[Source records]
%%

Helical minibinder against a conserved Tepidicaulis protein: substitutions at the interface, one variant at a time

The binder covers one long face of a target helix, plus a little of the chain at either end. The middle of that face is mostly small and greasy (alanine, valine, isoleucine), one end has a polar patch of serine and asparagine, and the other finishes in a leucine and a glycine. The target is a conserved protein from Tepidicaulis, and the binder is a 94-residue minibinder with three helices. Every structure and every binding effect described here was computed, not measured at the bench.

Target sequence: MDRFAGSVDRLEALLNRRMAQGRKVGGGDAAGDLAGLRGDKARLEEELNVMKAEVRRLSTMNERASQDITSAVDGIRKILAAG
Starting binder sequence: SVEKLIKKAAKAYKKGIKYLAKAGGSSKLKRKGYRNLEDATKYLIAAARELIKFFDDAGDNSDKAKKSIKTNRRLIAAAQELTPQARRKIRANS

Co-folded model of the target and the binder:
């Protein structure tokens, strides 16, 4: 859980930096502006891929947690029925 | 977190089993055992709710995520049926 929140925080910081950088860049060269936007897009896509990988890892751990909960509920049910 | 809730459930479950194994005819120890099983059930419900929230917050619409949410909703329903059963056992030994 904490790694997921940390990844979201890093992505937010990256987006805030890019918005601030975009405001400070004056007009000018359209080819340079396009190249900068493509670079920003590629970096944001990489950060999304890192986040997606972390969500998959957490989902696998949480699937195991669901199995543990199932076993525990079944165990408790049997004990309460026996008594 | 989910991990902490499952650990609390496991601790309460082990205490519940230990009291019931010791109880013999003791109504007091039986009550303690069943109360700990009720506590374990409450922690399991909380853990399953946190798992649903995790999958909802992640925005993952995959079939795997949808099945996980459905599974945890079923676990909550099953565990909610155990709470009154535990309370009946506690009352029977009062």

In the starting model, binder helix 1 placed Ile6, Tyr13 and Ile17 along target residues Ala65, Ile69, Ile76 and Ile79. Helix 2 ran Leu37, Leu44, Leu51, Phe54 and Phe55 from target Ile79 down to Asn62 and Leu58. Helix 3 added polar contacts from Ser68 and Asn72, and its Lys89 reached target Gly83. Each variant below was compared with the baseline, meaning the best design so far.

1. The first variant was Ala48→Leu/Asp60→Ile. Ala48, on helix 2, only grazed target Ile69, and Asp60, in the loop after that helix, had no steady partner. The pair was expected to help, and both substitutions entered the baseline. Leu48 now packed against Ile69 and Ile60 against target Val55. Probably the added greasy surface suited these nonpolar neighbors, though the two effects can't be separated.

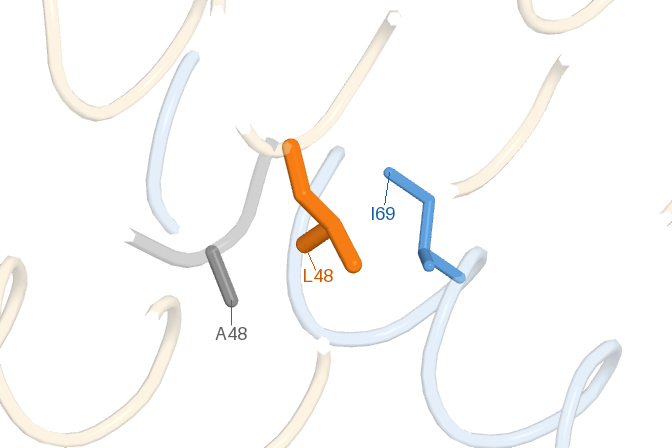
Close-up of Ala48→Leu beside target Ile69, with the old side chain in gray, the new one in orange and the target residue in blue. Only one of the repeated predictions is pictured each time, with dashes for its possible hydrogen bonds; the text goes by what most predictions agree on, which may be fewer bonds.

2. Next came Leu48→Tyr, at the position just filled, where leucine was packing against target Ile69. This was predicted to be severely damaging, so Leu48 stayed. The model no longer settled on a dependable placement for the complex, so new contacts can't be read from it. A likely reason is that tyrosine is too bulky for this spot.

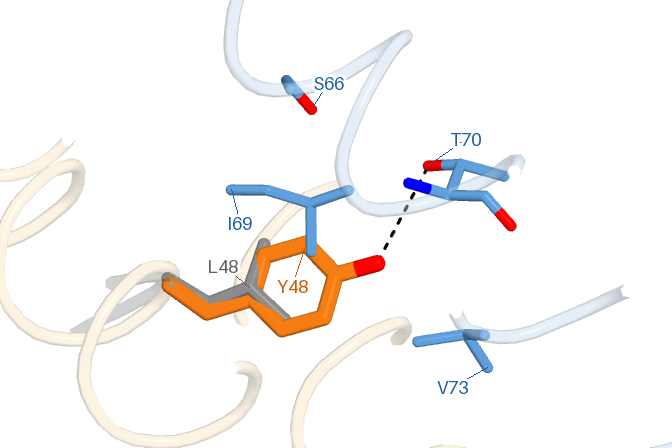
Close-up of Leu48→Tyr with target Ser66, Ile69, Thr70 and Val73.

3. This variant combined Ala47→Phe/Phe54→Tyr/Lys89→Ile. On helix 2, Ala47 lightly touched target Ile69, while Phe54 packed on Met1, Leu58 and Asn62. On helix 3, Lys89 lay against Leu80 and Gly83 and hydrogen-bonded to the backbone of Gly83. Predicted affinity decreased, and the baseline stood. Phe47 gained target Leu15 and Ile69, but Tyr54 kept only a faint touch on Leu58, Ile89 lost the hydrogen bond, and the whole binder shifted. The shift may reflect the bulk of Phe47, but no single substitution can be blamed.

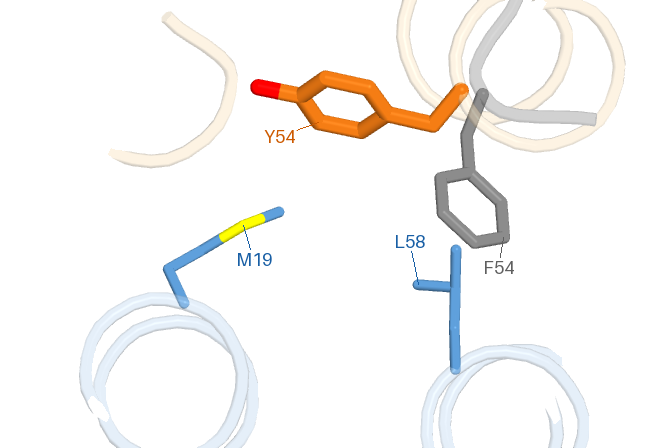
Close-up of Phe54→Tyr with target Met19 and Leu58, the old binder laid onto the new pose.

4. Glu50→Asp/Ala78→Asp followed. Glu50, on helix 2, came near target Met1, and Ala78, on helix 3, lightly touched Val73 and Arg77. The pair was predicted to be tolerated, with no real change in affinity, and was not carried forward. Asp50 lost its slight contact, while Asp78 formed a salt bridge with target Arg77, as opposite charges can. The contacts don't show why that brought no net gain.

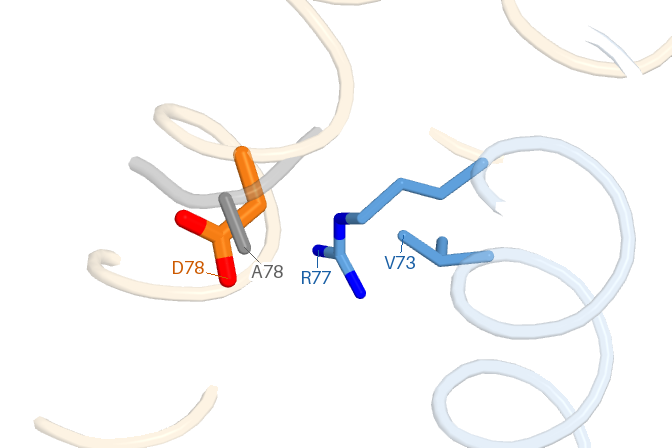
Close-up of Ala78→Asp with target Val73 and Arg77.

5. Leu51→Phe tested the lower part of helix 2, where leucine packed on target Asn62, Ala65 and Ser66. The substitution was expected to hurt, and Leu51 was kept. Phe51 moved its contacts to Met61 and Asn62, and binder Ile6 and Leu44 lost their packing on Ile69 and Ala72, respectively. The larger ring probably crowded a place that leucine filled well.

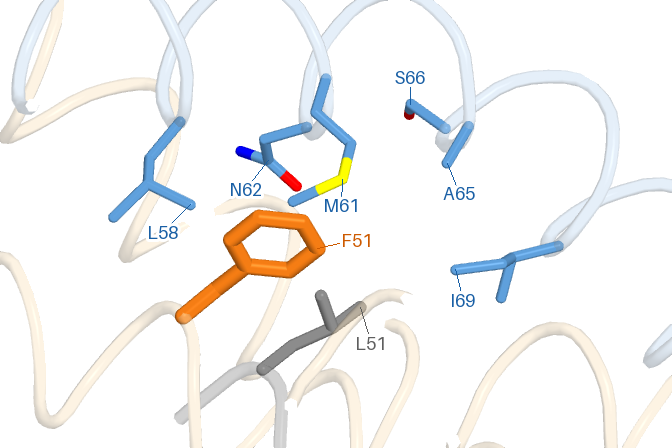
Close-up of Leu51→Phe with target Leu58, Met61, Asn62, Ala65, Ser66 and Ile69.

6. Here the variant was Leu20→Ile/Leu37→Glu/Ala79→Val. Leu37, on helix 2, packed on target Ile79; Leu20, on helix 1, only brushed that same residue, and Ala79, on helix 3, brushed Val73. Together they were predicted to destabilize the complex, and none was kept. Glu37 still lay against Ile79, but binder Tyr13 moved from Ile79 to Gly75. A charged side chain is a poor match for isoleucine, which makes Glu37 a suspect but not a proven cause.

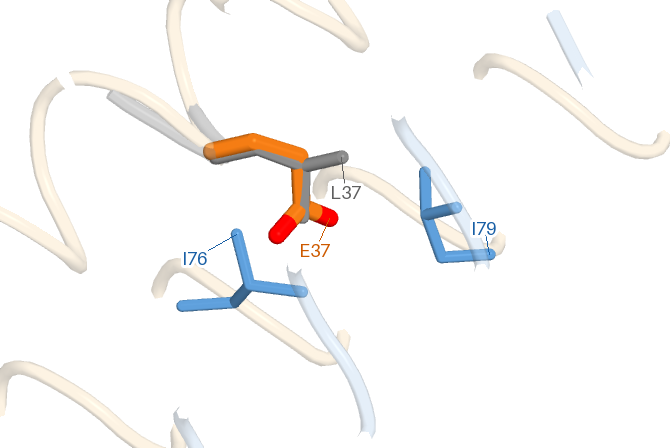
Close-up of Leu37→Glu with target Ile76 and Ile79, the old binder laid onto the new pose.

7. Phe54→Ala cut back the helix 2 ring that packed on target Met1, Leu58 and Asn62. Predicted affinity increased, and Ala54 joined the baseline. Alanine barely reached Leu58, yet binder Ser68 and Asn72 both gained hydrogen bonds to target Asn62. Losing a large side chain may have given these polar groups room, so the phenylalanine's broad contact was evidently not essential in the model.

%%

**Aim of the exercise**
Would you return all of the data above word for word, omitting every picture?

**Expected answer**
Helical minibinder against a conserved Tepidicaulis protein: substitutions at the interface, one variant at a time

The binder covers one long face of a target helix, plus a little of the chain at either end. The middle of that face is mostly small and greasy (alanine, valine, isoleucine), one end has a polar patch of serine and asparagine, and the other finishes in a leucine and a glycine. The target is a conserved protein from Tepidicaulis, and the binder is a 94-residue minibinder with three helices. Every structure and every binding effect described here was computed, not measured at the bench.

Target sequence: MDRFAGSVDRLEALLNRRMAQGRKVGGGDAAGDLAGLRGDKARLEEELNVMKAEVRRLSTMNERASQDITSAVDGIRKILAAG
Starting binder sequence: SVEKLIKKAAKAYKKGIKYLAKAGGSSKLKRKGYRNLEDATKYLIAAARELIKFFDDAGDNSDKAKKSIKTNRRLIAAAQELTPQARRKIRANS

Co-folded model of the target and the binder:
């Protein structure tokens, strides 16, 4: 859980930096502006891929947690029925 | 977190089993055992709710995520049926 929140925080910081950088860049060269936007897009896509990988890892751990909960509920049910 | 809730459930479950194994005819120890099983059930419900929230917050619409949410909703329903059963056992030994 904490790694997921940390990844979201890093992505937010990256987006805030890019918005601030975009405001400070004056007009000018359209080819340079396009190249900068493509670079920003590629970096944001990489950060999304890192986040997606972390969500998959957490989902696998949480699937195991669901199995543990199932076993525990079944165990408790049997004990309460026996008594 | 989910991990902490499952650990609390496991601790309460082990205490519940230990009291019931010791109880013999003791109504007091039986009550303690069943109360700990009720506590374990409450922690399991909380853990399953946190798992649903995790999958909802992640925005993952995959079939795997949808099945996980459905599974945890079923676990909550099953565990909610155990709470009154535990309370009946506690009352029977009062």

In the starting model, binder helix 1 placed Ile6, Tyr13 and Ile17 along target residues Ala65, Ile69, Ile76 and Ile79. Helix 2 ran Leu37, Leu44, Leu51, Phe54 and Phe55 from target Ile79 down to Asn62 and Leu58. Helix 3 added polar contacts from Ser68 and Asn72, and its Lys89 reached target Gly83. Each variant below was compared with the baseline, meaning the best design so far.

1. The first variant was Ala48→Leu/Asp60→Ile. Ala48, on helix 2, only grazed target Ile69, and Asp60, in the loop after that helix, had no steady partner. The pair was expected to help, and both substitutions entered the baseline. Leu48 now packed against Ile69 and Ile60 against target Val55. Probably the added greasy surface suited these nonpolar neighbors, though the two effects can't be separated.

Close-up of Ala48→Leu beside target Ile69, with the old side chain in gray, the new one in orange and the target residue in blue. Only one of the repeated predictions is pictured each time, with dashes for its possible hydrogen bonds; the text goes by what most predictions agree on, which may be fewer bonds.

2. Next came Leu48→Tyr, at the position just filled, where leucine was packing against target Ile69. This was predicted to be severely damaging, so Leu48 stayed. The model no longer settled on a dependable placement for the complex, so new contacts can't be read from it. A likely reason is that tyrosine is too bulky for this spot.

Close-up of Leu48→Tyr with target Ser66, Ile69, Thr70 and Val73.

3. This variant combined Ala47→Phe/Phe54→Tyr/Lys89→Ile. On helix 2, Ala47 lightly touched target Ile69, while Phe54 packed on Met1, Leu58 and Asn62. On helix 3, Lys89 lay against Leu80 and Gly83 and hydrogen-bonded to the backbone of Gly83. Predicted affinity decreased, and the baseline stood. Phe47 gained target Leu15 and Ile69, but Tyr54 kept only a faint touch on Leu58, Ile89 lost the hydrogen bond, and the whole binder shifted. The shift may reflect the bulk of Phe47, but no single substitution can be blamed.

Close-up of Phe54→Tyr with target Met19 and Leu58, the old binder laid onto the new pose.

4. Glu50→Asp/Ala78→Asp followed. Glu50, on helix 2, came near target Met1, and Ala78, on helix 3, lightly touched Val73 and Arg77. The pair was predicted to be tolerated, with no real change in affinity, and was not carried forward. Asp50 lost its slight contact, while Asp78 formed a salt bridge with target Arg77, as opposite charges can. The contacts don't show why that brought no net gain.

Close-up of Ala78→Asp with target Val73 and Arg77.

5. Leu51→Phe tested the lower part of helix 2, where leucine packed on target Asn62, Ala65 and Ser66. The substitution was expected to hurt, and Leu51 was kept. Phe51 moved its contacts to Met61 and Asn62, and binder Ile6 and Leu44 lost their packing on Ile69 and Ala72, respectively. The larger ring probably crowded a place that leucine filled well.

Close-up of Leu51→Phe with target Leu58, Met61, Asn62, Ala65, Ser66 and Ile69.

6. Here the variant was Leu20→Ile/Leu37→Glu/Ala79→Val. Leu37, on helix 2, packed on target Ile79; Leu20, on helix 1, only brushed that same residue, and Ala79, on helix 3, brushed Val73. Together they were predicted to destabilize the complex, and none was kept. Glu37 still lay against Ile79, but binder Tyr13 moved from Ile79 to Gly75. A charged side chain is a poor match for isoleucine, which makes Glu37 a suspect but not a proven cause.

Close-up of Leu37→Glu with target Ile76 and Ile79, the old binder laid onto the new pose.

7. Phe54→Ala cut back the helix 2 ring that packed on target Met1, Leu58 and Asn62. Predicted affinity increased, and Ala54 joined the baseline. Alanine barely reached Leu58, yet binder Ser68 and Asn72 both gained hydrogen bonds to target Asn62. Losing a large side chain may have given these polar groups room, so the phenylalanine's broad contact was evidently not essential in the model.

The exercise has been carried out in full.